Since the tape winding molded product of the present invention has excellent surface properties, it can be expected to have excellent handleability and high mechanical properties. Therefore, it can be used for various purposes such as pipes and pressure vessels. It is particularly suitable for automobile parts, electrical / electronic parts, and household / office electrical product parts.

Claims (4)

(I) 20 to 80% by mass of a polymer containing an olefin-derived unit having 2 to 20 carbon atoms and having a melting point and / or a glass transition temperature of 50 to 300 ° C.

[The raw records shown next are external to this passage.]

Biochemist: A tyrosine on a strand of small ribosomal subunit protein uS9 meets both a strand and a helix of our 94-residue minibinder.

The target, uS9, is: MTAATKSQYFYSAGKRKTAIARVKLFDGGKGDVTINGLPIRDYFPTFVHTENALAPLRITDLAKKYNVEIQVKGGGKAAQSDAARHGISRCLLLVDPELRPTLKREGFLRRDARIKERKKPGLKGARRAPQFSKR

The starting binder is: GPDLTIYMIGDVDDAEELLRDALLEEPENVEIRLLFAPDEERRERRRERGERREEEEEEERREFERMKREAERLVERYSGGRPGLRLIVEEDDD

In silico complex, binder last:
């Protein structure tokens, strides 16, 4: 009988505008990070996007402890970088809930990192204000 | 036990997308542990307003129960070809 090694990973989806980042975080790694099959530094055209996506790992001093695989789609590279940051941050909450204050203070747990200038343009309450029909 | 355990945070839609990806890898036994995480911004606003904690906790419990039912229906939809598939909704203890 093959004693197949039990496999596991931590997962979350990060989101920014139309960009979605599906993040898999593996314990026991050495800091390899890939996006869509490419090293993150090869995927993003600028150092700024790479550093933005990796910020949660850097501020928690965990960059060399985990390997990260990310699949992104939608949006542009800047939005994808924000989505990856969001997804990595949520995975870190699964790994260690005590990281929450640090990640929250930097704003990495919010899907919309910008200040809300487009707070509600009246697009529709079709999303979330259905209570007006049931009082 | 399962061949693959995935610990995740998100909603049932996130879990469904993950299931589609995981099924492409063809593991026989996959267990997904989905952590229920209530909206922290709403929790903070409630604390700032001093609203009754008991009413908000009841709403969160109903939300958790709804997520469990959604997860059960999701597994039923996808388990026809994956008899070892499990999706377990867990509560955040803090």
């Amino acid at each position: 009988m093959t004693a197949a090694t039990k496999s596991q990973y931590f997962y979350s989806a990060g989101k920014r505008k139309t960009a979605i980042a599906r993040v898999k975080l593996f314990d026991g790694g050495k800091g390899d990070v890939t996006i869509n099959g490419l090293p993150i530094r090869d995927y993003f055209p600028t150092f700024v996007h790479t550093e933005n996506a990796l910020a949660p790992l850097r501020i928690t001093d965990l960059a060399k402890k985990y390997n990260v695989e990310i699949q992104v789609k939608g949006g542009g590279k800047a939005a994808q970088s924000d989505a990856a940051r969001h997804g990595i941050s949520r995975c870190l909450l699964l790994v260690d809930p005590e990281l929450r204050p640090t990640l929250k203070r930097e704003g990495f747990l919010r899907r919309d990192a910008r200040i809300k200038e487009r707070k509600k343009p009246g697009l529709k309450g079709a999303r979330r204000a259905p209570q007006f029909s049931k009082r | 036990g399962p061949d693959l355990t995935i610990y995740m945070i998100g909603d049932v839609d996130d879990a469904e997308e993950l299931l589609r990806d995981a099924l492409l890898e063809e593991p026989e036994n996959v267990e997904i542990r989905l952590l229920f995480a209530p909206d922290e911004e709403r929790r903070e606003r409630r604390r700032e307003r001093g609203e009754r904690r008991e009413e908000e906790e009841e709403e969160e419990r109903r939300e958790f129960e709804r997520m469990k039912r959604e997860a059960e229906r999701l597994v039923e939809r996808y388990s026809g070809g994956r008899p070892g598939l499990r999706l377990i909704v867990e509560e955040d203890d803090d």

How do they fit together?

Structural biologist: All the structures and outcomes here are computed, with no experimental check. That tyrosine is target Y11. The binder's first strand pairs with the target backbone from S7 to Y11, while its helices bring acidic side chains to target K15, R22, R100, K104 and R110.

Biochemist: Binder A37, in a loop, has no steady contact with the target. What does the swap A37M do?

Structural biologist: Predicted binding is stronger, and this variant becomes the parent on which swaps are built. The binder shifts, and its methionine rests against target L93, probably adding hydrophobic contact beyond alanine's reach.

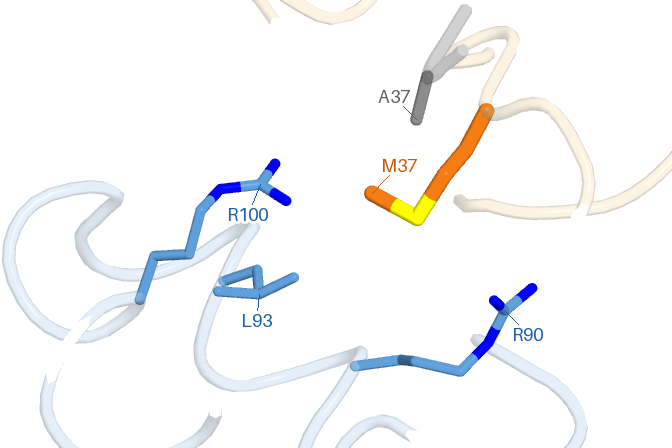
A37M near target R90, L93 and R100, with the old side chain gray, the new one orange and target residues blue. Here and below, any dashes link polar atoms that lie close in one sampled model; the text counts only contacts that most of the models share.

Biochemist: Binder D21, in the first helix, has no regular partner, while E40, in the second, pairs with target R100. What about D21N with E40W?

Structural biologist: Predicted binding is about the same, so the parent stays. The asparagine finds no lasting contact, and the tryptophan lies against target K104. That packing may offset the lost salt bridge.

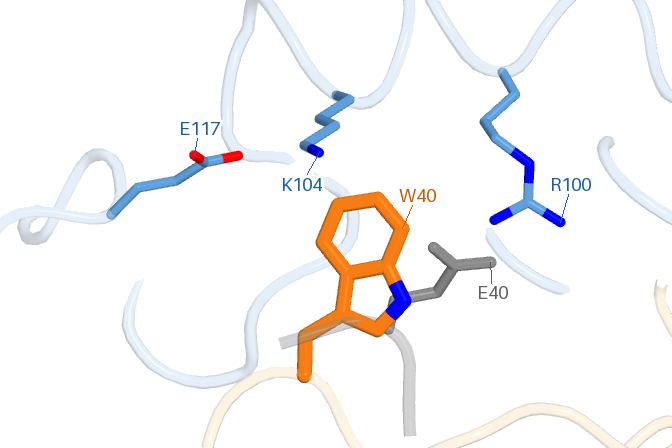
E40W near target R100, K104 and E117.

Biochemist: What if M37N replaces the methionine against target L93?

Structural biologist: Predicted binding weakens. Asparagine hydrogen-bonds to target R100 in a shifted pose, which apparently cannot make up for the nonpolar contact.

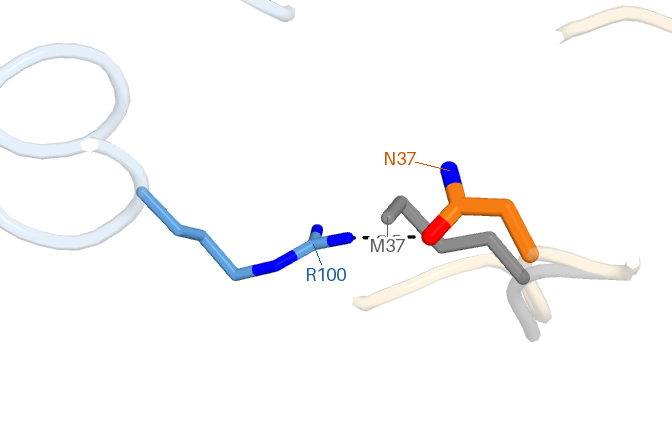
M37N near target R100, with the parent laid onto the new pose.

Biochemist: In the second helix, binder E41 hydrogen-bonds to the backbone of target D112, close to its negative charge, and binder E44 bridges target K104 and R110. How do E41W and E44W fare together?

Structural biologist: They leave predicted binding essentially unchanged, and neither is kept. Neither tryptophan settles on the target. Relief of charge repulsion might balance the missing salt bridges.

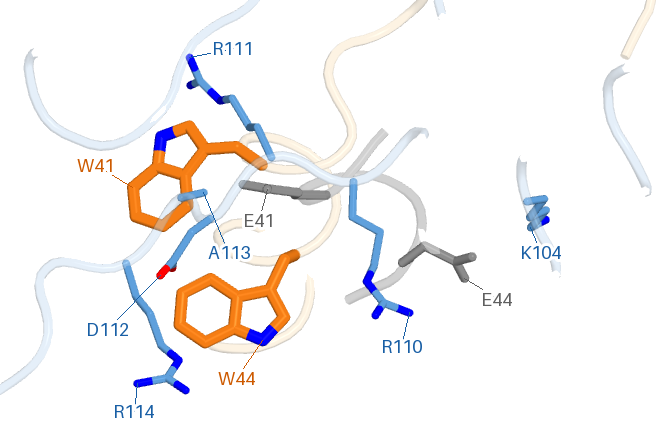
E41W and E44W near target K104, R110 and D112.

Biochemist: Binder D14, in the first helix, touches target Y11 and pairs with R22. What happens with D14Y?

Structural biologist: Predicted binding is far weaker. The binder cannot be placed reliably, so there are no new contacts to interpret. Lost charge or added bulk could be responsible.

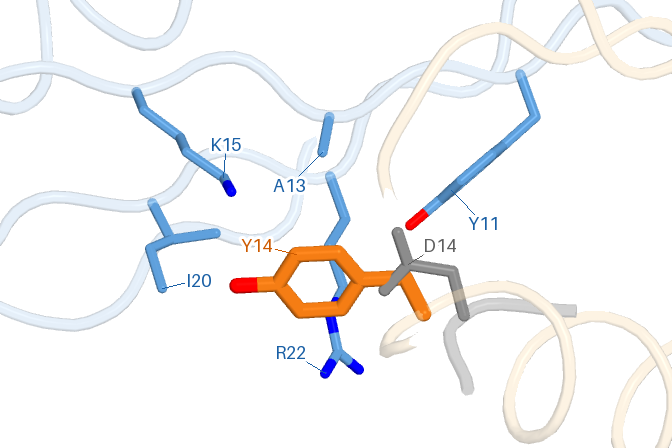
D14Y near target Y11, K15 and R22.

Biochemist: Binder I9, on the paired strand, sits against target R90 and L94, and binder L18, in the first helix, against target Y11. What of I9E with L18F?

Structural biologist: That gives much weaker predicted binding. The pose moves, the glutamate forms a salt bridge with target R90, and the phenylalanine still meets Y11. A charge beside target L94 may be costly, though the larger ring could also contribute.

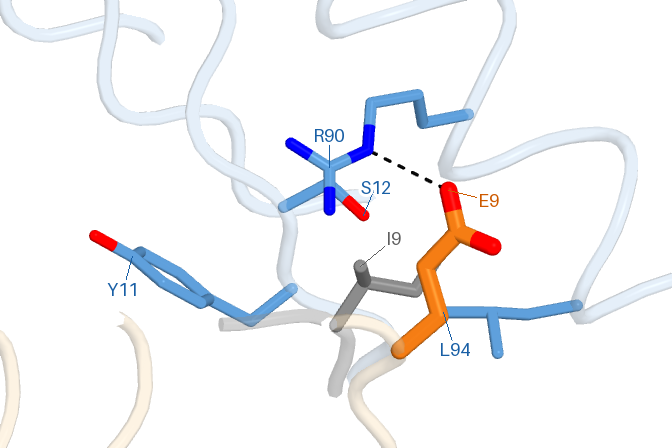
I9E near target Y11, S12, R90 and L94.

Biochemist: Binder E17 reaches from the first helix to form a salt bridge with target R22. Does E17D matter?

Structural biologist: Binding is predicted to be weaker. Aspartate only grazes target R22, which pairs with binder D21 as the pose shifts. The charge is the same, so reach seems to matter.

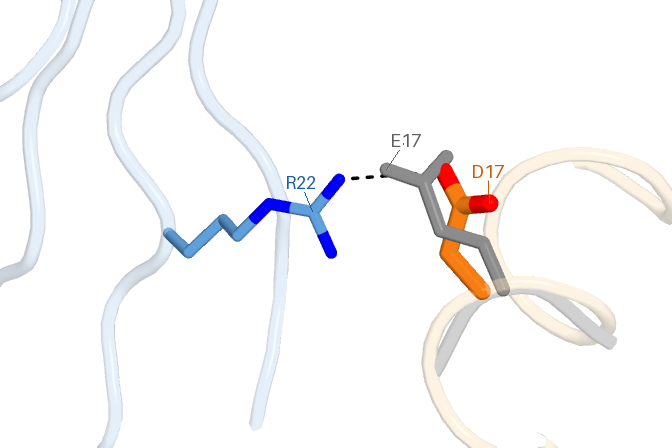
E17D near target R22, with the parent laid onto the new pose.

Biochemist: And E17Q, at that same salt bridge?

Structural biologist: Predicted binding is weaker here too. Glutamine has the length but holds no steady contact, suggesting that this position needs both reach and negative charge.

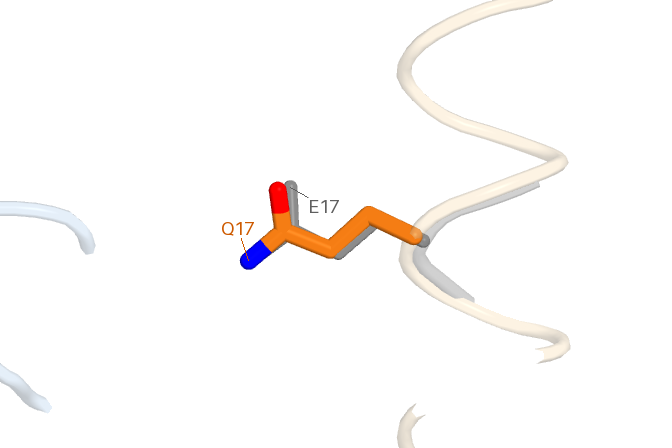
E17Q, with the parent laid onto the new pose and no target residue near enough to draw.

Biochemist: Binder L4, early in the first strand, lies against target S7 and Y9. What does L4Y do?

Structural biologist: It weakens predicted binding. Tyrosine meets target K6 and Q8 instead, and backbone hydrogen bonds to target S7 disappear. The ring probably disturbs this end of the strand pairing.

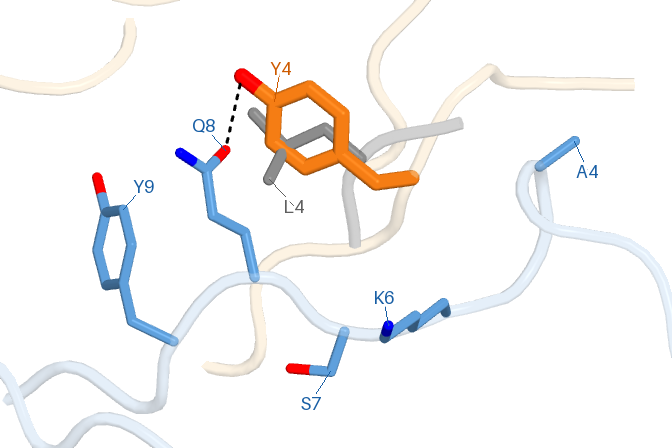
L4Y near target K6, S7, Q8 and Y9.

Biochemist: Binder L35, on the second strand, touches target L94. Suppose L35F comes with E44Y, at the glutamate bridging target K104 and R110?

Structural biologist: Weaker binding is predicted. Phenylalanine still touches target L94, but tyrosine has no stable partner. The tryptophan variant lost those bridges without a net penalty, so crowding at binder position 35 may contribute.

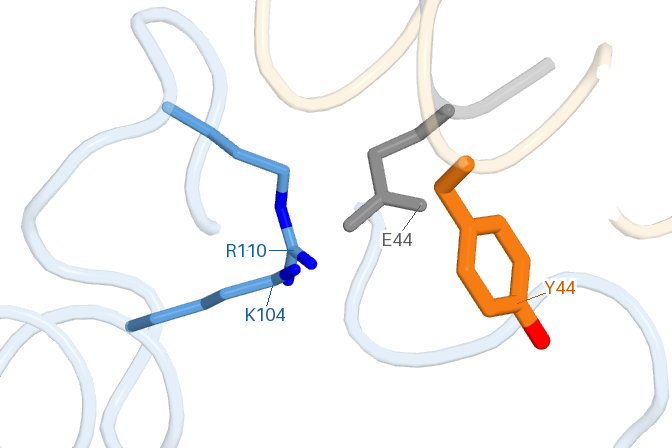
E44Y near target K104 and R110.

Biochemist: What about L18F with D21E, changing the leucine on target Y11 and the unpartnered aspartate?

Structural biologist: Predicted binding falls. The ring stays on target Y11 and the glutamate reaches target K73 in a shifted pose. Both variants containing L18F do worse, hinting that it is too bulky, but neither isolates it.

(II) 0.01 to 5% by mass of a dye that absorbs light having a wavelength of 300 to 3000 μm, and (C) 20 to 80% by mass of reinforcing fibers.
A tape winding molding method using a tape containing a fiber-reinforced resin composition containing (however, the total of the component (I) and the component (C) is 100% by mass). The tape winding molding method according to claim 1, wherein the component (I) contains a carboxylic acid group, and the content of the structural unit thereof is 0.010 to 0.045 % by mass. (I) 20 to 80% by mass of a polymer containing an olefin-derived unit having 2 to 20 carbon atoms and having a melting point and / or a glass transition temperature of 50 to 250 ° C.
(II) 0.01 to 5% by mass of a dye that absorbs light having a wavelength of 300 to 3000 μm, and (C) 20 to 80% by mass of reinforcing fibers.
Tape winding molding fiber-reinforced resin composition comprising (however, the total 100 mass% of the (I) and component wherein component (C)). The fiber-reinforced resin composition for tape winding molding according to claim 3, wherein the component (I) contains a carboxylic acid group and the content of the structural unit thereof is 0.010 to 0.045 % by mass.